Observational Study
Copyright ©The Author(s) 2021. Published by Baishideng Publishing Group Inc. All rights reserved.
World J Clin Cases. Mar 26, 2021; 9(9): 2153-2159
Published online Mar 26, 2021. doi: 10.12998/wjcc.v9.i9.2153
Clinical efficacy of ultrasound-guided pulsed radiofrequency combined with ganglion impar block for treatment of perineal pain
Shui-Qing Li, Ling Jiang, Li-Gang Cui, Dong-Lin Jia
Shui-Qing Li, Dong-Lin Jia, Department of Pain Medicine, Peking University Third Hospital, Beijing 100191, China
Ling Jiang, Li-Gang Cui, Department of Ultrasound, Peking University Third Hospital, Beijing 100191, China
Author contributions: Li SQ and Jia DL designed the study; Li SQ, Jia DL, and Jiang L participated in the analysis, interpretation of the data and manuscript drafting; Li SQ, Jia DL, Jiang L, and Cui LG revised the article critically for important intellectual content.
Institutional review board statement: This study was reviewed and approved by Peking University Third Hospital.
Informed consent statement: Informed consent was obtained from all patients included in the study.
Conflict-of-interest statement: The authors declare that they have no conflicts of interest.
Data sharing statement: No additional data are available.
STROBE statement: The authors have read the STROBE Statement – checklist of items, and the manuscript was prepared and revised according to the STROBE Statement – checklist of items.
Open-Access: This article is an open-access article that was selected by an in-house editor and fully peer-reviewed by external reviewers. It is distributed in accordance with the Creative Commons Attribution NonCommercial (CC BY-NC 4.0) license, which permits others to distribute, remix, adapt, build upon this work non-commercially, and license their derivative works on different terms, provided the original work is properly cited and the use is non-commercial.

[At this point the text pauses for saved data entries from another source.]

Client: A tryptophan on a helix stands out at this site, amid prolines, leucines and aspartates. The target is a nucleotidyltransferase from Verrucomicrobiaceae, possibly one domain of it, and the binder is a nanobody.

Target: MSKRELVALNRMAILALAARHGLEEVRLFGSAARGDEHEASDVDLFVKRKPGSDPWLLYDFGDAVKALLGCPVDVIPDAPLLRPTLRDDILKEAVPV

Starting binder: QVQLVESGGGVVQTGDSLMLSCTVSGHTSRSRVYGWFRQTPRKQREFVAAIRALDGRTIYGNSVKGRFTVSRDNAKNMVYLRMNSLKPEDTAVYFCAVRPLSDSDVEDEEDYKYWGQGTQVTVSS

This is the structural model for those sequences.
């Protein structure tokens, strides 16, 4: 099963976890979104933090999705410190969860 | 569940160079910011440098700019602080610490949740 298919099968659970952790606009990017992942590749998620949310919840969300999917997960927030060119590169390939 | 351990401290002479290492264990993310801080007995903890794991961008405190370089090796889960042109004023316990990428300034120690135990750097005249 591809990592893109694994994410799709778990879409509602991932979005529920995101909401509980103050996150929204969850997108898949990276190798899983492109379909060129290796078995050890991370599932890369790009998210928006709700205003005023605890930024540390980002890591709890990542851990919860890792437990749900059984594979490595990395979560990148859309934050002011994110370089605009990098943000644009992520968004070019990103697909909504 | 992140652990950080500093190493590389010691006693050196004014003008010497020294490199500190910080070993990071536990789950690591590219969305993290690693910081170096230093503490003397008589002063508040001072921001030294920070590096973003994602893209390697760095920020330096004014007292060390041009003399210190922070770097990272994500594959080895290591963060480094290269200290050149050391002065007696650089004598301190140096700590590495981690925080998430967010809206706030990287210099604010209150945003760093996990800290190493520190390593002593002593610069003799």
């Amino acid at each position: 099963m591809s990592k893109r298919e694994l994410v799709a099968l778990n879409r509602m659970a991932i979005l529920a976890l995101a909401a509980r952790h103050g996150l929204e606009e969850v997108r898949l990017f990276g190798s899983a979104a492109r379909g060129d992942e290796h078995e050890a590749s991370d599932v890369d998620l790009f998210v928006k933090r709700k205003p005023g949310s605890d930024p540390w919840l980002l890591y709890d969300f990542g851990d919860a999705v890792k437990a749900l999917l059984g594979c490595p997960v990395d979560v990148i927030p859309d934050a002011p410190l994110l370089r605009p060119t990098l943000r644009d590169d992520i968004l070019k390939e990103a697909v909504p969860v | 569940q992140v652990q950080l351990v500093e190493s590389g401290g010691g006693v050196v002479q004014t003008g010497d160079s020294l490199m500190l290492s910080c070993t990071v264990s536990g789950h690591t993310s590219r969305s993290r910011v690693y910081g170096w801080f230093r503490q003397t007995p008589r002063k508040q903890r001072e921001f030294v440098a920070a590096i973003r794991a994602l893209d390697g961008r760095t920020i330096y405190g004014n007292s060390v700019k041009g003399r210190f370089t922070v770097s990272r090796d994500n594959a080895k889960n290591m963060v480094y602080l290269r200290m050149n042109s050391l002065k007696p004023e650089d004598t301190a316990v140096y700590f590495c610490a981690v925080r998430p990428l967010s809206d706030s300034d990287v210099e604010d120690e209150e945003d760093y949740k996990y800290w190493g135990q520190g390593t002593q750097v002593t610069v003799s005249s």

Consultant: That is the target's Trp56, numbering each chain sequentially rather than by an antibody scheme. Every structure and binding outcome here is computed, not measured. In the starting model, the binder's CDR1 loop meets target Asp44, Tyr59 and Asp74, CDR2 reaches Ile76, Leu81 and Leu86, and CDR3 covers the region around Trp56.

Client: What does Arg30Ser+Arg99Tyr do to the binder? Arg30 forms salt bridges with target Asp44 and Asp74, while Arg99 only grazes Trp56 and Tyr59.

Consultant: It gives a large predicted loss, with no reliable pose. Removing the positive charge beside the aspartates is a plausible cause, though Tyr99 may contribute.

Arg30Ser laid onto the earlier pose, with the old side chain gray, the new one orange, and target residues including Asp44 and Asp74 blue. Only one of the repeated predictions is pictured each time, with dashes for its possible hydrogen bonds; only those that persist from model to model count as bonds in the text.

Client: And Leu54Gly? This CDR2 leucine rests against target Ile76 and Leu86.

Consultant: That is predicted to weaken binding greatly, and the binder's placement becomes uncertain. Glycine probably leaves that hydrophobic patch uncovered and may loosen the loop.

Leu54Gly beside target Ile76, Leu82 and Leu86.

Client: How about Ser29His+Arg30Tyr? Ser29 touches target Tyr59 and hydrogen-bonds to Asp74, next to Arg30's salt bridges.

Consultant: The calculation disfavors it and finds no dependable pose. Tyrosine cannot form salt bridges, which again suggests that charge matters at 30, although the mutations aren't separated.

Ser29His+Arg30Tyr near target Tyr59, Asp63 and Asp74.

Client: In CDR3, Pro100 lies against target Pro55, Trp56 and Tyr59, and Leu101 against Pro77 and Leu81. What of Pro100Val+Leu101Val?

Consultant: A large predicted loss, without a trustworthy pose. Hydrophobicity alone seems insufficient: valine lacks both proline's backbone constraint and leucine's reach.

See: http://creativecommons.org/Licenses/by-nc/4.0/
Corresponding author: Dong-Lin Jia, MD, Surgeon, Department of Pain Medicine, Peking University Third Hospital, No. 49 North Garden Road, Haidian District, Beijing 100191, China. jiadlin@126.com
Received: January 5, 2021
Peer-review started: January 5, 2021
First decision: March 8, 2021
Revised: March 10, 2021
Accepted: March 15, 2021
Article in press: March 15, 2021
Published online: March 26, 2021
ARTICLE HIGHLIGHTS
Research background

Despite of the efficacy of ganglion impar block alone or pulsed radiofrequency alone for treating perineal pain, the puncture is usually conducted under the guidance of X-ray or computed tomography imaging. The efficacy of ganglion impar block combined with pulsed radiofrequency (GIB-PRF) for treating perineal pain remains unclear.

Research motivation

This study provides references to the clinical practices of real-time ultrasound-guided GIB-PRF in patients with perineal pain or coccygeal pain.

Research objectives

This study evaluated the safety and clinical efficacy of real-time ultrasound-guided GIB-PRF in treating perineal pain.

Research methods

Thirty patients with perineal pain who were treated by GIB-PRF with guided by real-time ultrasound imaging were analyzed. Complications were recorded to observe the safety of the treatment. VAS scores at 24 h before and after the treatment, and 1, 3, and 6 mo later were performed to evaluate clinical efficacy.

Research results

Ultrasound-guided GIB-PRF was performed successfully in all patients, and no complications occurred. Compared with pretreatment VAS scores, the VAS scores significantly decreased at the four time points after the GIB-PRF. Compared with the VAS score at 24 h after the GIB-PRF, the scores were slightly lower at 1 and 3 mo and significantly lower at 6 mo after treatment. There was a tendency toward lower VAS scores at 6 mo after GIB-PRF compared with those at 1 and 3 mo.

Research conclusions

Ultrasound-guided GIB-PRF was a safe and effective way to treat perineal pain. The 6-mo short-term clinical outcomes were favorable.

Research perspectives

The findings from this study help to establish and provide the groundwork for further studies to compare outcomes of block alone or pulsed radiofrequency alone vs the combination of these two treatments and to investigate the long-term outcomes.